3.4. Gaseous and Aqueous Gibbs Free Energies of Formation
The polarizable continuum model (PCM) [29] is used to estimate values of ΔGsolvo. This approach utilizes a continuum surface charge formalism that incorporates a robust and a smooth perturbing reaction field. Values of ΔGsolvo are modestly negative indicating an exothermic nature for dissolving of pyridine and its chlorinated compounds in water. Values of ΔGsolvo randomly vary among isomers but reside in the narrow range of -1.5 and ~ 2.25 kcal/mol. Nevertheless, no conclusive observation can be drawn regarding the effect of degree and pattern of chlorination on computed values of ΔGsolvo. Values of ΔfG298o(g) and ΔfG298o(aq) highlight a highly spontaneous nature for the formation of chlorinated compounds of thiophene in the gas phase as well as in the aqueous medium. Water is a polar solvent so the solvation effect depends on the dipole moments of chlorinated thiophenes: 3,4-dichlorothiophene should have the greatest dipole moment and, thus, the greatest interaction with polar solvent. This explains why this isomer acquires lower ΔfG(aq) among other dechlorinated congeners. Calculating polarizability effects on the selected chlorinated thiophene using various other solvents will be investigated in a due course.
4. Conclusion
The thermochemical and the optimized geometrical parameters are presented for the selected chlorothiophene isomers. Isodesmic reactions were used to estimate standard enthalpies of formation. The standard enthalpies of formation decrease as the degree of chlorination increases in both the gaseous and aqueous media. No trend can be deduced with respect to the effect of degree and pattern of chlorination on the computed solvation energies. Similarly, geometries of chlorinated isomers of thiophene exhibit to a large extent the analogous structural parameters in the thiophene molecule.
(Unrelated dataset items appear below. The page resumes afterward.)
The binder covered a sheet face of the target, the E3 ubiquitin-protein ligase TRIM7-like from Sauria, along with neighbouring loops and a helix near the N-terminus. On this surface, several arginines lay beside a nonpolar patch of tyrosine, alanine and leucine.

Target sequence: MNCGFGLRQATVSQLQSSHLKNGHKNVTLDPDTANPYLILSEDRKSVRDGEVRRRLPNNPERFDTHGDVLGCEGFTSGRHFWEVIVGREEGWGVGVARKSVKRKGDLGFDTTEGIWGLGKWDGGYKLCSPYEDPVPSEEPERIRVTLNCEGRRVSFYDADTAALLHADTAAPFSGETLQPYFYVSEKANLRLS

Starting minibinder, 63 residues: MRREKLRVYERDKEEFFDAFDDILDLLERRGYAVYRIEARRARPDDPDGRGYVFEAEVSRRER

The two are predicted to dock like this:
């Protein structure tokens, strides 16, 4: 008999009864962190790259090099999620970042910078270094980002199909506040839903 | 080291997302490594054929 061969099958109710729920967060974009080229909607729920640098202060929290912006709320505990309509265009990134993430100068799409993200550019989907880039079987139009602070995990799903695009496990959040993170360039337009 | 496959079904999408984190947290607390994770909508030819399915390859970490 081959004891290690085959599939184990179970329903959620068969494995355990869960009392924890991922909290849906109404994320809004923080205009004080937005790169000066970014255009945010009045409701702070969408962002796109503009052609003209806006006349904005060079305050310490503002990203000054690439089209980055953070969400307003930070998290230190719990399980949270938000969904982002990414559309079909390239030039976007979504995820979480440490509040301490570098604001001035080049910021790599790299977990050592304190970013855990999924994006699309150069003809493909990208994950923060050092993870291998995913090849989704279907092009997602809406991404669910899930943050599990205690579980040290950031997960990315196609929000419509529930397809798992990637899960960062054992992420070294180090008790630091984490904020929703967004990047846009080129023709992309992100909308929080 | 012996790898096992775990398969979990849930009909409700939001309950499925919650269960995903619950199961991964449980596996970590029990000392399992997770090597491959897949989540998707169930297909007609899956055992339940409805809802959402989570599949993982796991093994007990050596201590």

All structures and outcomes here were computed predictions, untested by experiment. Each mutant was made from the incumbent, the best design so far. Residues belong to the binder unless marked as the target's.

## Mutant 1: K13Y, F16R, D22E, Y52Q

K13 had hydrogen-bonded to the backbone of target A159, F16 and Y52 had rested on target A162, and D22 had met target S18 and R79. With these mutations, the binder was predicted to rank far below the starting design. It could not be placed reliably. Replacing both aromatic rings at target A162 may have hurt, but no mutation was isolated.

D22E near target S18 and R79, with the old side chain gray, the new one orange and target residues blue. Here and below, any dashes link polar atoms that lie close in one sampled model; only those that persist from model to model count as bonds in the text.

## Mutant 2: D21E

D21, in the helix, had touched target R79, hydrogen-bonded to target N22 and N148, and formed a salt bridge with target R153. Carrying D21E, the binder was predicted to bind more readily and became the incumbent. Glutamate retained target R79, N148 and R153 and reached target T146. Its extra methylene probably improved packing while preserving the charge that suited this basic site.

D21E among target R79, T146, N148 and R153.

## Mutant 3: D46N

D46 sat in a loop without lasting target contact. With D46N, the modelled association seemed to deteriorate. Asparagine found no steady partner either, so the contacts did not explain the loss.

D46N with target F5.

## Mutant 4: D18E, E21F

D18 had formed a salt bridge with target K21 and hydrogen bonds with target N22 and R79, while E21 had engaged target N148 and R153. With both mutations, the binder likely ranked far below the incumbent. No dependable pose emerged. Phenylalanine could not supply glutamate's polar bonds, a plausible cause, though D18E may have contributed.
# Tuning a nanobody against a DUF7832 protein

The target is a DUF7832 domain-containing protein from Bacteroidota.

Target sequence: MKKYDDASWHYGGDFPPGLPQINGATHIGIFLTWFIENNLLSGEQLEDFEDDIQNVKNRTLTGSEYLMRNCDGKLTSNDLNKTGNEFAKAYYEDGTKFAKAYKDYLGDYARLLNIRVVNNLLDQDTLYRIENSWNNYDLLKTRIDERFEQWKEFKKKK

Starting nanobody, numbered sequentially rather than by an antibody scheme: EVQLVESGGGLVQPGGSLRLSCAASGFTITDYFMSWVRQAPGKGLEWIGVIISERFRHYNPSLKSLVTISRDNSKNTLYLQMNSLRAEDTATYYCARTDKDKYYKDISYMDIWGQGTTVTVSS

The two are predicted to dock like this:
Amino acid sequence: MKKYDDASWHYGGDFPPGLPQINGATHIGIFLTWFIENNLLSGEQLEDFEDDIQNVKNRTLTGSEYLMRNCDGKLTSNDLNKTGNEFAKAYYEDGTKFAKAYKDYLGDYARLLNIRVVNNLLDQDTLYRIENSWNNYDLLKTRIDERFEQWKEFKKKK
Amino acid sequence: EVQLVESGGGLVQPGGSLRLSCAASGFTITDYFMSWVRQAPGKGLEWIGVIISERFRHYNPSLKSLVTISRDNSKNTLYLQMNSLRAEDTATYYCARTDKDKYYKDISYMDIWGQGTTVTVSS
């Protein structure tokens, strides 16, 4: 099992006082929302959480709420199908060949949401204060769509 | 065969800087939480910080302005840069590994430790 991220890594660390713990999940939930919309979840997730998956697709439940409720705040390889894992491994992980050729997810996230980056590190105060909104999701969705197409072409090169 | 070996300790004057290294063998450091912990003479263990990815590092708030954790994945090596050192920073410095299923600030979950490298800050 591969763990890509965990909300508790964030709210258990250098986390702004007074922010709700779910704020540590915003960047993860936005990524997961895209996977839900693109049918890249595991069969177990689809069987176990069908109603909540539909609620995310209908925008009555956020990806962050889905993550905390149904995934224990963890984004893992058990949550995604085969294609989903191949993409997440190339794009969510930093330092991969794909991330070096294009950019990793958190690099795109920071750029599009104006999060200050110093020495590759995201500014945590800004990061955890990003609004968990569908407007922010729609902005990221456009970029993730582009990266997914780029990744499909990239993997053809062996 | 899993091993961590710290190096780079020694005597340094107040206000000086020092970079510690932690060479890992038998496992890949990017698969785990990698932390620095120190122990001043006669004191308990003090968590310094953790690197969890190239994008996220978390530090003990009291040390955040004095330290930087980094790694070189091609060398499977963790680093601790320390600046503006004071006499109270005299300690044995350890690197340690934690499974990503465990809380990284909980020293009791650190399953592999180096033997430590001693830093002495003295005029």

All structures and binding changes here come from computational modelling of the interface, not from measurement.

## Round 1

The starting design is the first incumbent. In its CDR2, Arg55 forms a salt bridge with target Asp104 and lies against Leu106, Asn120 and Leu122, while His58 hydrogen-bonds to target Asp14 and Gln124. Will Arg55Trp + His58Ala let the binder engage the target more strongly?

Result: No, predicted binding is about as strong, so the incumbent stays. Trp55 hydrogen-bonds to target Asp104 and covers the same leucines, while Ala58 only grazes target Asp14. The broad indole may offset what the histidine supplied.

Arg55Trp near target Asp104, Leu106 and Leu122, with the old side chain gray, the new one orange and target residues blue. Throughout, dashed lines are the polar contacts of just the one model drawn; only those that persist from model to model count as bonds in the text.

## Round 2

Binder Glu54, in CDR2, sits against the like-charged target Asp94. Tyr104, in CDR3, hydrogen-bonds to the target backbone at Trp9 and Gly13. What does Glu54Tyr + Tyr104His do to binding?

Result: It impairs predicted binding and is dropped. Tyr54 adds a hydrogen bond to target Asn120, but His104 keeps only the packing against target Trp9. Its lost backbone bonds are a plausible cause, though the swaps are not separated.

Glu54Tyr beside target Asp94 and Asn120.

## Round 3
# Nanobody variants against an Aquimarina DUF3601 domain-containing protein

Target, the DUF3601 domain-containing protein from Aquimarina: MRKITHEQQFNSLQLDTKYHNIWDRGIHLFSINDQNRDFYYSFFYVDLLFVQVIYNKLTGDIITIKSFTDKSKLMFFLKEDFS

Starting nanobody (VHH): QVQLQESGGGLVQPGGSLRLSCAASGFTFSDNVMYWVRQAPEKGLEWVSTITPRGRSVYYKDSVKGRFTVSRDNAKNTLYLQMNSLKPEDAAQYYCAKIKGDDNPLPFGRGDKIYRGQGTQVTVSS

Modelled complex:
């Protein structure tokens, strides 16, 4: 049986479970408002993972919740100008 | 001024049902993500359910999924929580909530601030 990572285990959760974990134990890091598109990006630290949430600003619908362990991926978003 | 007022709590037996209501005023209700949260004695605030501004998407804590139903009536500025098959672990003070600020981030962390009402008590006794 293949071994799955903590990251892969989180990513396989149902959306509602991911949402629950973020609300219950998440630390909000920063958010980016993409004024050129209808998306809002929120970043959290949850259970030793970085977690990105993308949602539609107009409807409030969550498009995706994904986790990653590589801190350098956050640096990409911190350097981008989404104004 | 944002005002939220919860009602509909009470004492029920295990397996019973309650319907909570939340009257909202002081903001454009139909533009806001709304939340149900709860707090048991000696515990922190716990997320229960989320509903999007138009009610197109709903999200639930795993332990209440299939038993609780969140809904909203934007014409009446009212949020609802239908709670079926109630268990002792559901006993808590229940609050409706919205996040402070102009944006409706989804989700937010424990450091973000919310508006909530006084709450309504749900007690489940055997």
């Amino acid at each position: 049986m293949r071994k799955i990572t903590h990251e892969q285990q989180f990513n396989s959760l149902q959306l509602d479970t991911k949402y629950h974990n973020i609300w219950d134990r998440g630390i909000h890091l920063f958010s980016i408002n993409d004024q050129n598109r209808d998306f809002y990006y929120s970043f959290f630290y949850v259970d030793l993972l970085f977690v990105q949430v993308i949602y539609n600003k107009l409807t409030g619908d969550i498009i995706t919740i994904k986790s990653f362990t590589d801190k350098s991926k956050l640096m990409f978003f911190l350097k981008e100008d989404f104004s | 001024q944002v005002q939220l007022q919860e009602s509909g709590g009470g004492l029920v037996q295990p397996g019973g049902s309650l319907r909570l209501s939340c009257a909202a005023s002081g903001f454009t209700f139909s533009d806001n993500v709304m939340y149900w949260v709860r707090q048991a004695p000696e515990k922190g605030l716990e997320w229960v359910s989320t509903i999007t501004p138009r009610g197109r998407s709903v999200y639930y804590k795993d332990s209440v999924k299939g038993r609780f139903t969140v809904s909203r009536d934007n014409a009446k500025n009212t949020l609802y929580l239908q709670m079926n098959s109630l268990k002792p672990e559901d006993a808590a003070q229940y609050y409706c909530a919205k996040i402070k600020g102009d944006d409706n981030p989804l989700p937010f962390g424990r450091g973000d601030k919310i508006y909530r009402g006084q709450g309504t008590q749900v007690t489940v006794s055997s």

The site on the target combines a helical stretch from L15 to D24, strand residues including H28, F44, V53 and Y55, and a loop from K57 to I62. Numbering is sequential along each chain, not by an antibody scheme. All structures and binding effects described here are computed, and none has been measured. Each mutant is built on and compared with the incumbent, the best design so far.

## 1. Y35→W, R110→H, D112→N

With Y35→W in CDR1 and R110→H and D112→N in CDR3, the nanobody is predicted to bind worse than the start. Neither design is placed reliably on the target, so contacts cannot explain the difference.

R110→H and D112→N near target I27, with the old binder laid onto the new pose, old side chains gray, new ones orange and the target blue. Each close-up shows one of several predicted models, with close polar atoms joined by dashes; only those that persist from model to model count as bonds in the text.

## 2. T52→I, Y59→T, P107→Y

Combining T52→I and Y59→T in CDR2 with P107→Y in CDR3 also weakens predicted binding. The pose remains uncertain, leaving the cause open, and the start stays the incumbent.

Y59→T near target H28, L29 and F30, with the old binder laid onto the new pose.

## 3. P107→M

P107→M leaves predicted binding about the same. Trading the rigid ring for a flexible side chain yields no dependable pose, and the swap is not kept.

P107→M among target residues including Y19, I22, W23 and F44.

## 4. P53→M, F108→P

The degree and pattern of chlorination indices a minor in.
Data Availability
The data used to support the findings of this study are included within the article.
Conflicts of Interest
The authors declare that they have no conflicts of interest.
Acknowledgments
This study has been supported by a grant of computing time from the Australian Centre of Australian national Computational Infrastructure (NCI) in Canberra.